À la suite de la réapparition de la maladie à virus Ebola dans l’Est de la République démocratique du Congo, le président Félix Tshisekedi a convoqué, dans la nuit du lundi 18 mai, une réunion de crise au Mont Ngaliema avec la Première ministre Judith Suminwa, plusieurs membres du gouvernement et les principaux responsables sanitaires du pays.
Selon la Présidence de la RDC, cette rencontre de haut niveau visait à évaluer l’ampleur de la nouvelle flambée épidémique signalée dans les provinces de l’Ituri et du Nord-Kivu, où plusieurs zones de santé sont désormais affectées.

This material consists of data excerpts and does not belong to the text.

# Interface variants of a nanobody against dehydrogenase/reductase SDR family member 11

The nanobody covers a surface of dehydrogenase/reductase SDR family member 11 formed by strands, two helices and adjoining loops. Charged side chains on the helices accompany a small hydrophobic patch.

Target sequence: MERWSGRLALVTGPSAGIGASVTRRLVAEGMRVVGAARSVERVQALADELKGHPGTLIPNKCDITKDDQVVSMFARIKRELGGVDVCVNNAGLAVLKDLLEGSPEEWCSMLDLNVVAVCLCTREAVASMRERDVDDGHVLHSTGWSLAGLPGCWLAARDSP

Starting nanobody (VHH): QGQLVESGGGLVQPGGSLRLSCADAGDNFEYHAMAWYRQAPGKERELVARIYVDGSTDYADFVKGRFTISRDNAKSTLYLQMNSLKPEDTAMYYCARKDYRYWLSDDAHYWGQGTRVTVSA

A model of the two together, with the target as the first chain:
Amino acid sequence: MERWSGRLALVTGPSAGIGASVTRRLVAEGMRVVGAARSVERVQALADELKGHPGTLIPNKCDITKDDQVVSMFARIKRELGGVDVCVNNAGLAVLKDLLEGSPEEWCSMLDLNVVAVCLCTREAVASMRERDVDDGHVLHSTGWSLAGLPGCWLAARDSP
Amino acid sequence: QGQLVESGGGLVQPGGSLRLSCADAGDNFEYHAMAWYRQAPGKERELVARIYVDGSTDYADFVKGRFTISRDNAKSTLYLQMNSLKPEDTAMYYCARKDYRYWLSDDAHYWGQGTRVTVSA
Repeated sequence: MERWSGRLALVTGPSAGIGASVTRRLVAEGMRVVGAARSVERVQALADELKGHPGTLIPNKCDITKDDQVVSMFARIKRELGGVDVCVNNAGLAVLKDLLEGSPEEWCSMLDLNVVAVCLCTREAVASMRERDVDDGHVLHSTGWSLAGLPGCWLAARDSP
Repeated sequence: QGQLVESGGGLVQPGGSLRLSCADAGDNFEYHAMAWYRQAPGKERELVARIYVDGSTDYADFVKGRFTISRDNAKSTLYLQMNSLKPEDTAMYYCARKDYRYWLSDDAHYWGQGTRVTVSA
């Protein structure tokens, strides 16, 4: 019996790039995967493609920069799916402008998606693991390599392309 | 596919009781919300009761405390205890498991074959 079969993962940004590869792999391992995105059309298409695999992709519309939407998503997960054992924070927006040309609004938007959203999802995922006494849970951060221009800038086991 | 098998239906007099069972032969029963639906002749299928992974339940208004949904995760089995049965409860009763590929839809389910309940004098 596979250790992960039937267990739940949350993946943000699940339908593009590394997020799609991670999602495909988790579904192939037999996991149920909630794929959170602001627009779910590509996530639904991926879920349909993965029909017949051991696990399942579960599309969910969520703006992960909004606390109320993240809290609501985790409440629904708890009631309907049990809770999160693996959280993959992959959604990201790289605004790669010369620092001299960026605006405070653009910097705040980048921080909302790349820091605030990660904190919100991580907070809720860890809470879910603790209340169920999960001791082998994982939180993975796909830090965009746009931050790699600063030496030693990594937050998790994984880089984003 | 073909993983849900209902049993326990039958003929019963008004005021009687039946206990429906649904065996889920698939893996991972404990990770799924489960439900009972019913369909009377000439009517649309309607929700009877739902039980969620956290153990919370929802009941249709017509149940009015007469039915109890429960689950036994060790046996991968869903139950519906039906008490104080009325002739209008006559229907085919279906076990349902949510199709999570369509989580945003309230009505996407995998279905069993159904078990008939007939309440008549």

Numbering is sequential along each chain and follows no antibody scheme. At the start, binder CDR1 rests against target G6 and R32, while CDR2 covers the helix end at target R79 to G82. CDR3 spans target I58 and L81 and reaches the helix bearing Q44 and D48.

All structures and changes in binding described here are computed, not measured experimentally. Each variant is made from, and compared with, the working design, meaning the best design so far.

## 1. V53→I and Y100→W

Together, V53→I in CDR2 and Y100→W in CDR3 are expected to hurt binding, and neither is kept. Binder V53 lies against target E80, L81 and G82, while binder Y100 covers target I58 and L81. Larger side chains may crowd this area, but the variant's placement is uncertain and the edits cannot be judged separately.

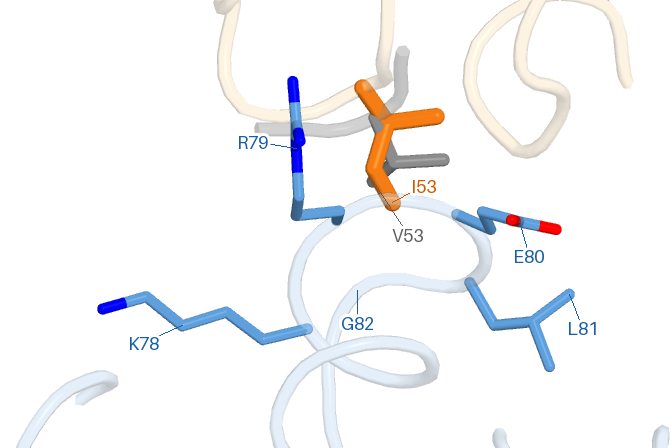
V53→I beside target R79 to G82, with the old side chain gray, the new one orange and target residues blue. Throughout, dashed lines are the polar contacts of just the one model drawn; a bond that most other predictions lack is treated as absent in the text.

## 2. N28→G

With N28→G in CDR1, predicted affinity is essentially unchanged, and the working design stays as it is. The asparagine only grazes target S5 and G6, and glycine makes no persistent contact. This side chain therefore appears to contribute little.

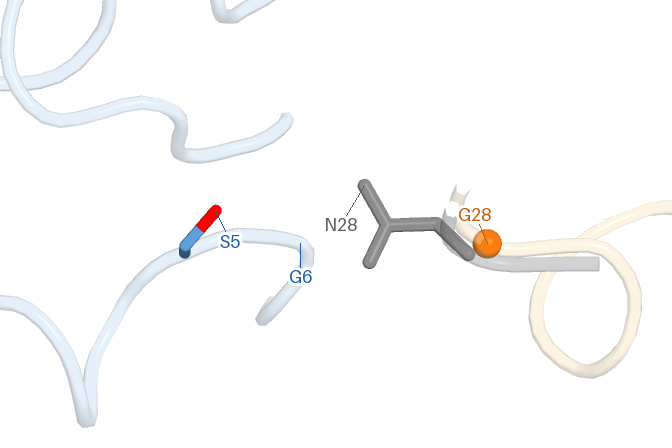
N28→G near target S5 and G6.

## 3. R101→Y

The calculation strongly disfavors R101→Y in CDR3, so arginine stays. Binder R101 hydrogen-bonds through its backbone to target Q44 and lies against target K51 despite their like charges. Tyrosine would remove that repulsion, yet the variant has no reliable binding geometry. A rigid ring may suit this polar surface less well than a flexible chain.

Le ministre de la Santé publique, Roger Kamba, de retour d’Ituri, principal foyer de contamination, a présenté un rapport préliminaire alarmant faisant état de six zones touchées : Mongbwalu et Rwampara, considérées comme les épicentres de l’épidémie, ainsi que Bunia et Nyankunde en Ituri, en plus de Butembo-Katwa et Goma au Nord-Kivu.
D’après les données communiquées au chef de l’État, 513 cas suspects ont été recensés à ce stade, tandis que 131 décès ont été enregistrés dans les zones concernées. Les autorités sanitaires précisent toutefois que des investigations restent en cours afin de déterminer combien de ces décès sont directement liés au virus Ebola.
Face à cette situation, le président Tshisekedi a ordonné l’activation immédiate de mesures sanitaires d’urgence pour contenir la propagation du virus et renforcer les dispositifs de surveillance épidémiologique dans les provinces affectées. Le chef de l’État a également appelé la population au calme tout en exhortant les habitants au strict respect des mesures barrières.
Présent à cette réunion, le directeur général de l’Institut National de Recherche Biomédicale, le Dr Jean-Jacques Muyembe, a indiqué que les analyses génétiques menées par les chercheurs congolais ont confirmé l’apparition d’une variante Bundibugyo distincte des souches responsables des épidémies de 2007 et 2012.
Selon l’épidémiologiste, cette souche proviendrait directement d’un réservoir animal et ne dispose, à ce jour, d’aucun vaccin ni traitement spécifique homologué. Le gouvernement congolais a néanmoins décidé d’activer les protocoles médicaux et les mécanismes de riposte qui avaient permis à la RDC de maîtriser les précédentes flambées d’Ebola.